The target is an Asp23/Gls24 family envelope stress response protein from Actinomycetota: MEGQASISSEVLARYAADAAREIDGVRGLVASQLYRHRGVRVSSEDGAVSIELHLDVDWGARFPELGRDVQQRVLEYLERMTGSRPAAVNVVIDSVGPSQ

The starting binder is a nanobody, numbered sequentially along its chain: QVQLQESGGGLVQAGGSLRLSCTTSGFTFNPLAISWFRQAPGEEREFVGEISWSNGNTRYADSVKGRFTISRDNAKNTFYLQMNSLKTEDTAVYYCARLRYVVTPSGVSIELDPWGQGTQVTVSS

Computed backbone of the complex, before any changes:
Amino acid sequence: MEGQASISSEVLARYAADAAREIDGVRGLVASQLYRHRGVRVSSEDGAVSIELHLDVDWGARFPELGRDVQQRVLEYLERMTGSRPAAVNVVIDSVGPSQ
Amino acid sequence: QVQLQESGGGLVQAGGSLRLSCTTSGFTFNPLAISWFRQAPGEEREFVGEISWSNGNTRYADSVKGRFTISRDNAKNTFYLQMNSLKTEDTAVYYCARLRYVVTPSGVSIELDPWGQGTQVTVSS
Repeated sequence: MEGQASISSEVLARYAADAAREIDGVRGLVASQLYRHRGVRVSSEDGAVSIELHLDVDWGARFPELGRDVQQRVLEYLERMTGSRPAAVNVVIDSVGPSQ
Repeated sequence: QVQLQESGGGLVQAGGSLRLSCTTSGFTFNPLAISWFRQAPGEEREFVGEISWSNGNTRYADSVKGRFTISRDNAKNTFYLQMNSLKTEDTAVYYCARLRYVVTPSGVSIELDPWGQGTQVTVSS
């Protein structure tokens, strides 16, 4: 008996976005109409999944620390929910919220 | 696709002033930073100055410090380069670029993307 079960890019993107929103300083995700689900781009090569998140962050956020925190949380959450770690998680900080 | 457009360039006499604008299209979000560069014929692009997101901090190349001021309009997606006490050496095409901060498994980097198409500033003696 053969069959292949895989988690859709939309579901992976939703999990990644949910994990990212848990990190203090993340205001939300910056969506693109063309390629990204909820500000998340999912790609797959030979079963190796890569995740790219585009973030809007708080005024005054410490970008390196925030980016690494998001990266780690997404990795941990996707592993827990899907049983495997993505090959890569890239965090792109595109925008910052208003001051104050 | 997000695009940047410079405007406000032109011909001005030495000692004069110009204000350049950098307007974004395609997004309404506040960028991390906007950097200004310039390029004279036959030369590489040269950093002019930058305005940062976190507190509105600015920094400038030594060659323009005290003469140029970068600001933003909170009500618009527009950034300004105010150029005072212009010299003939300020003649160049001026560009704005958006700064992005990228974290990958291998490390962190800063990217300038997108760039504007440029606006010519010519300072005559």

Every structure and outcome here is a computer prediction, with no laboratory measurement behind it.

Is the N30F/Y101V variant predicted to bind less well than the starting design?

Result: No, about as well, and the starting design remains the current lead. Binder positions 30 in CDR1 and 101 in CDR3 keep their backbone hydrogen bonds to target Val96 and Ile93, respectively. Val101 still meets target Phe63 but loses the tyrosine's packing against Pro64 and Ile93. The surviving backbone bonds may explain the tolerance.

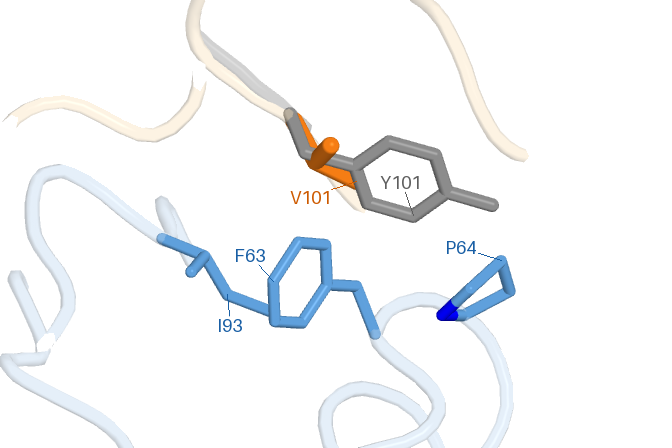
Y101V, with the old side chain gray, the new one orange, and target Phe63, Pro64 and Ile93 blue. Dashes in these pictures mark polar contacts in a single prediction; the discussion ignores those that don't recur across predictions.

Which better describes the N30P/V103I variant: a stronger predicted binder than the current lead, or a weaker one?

**YOUR TASK:**
Within the material above, find every line containing the word "variant" and copy it.

**FINISHED TASK:**
Is the N30F/Y101V variant predicted to bind less well than the starting design?
Which better describes the N30P/V103I variant: a stronger predicted binder than the current lead, or a weaker one?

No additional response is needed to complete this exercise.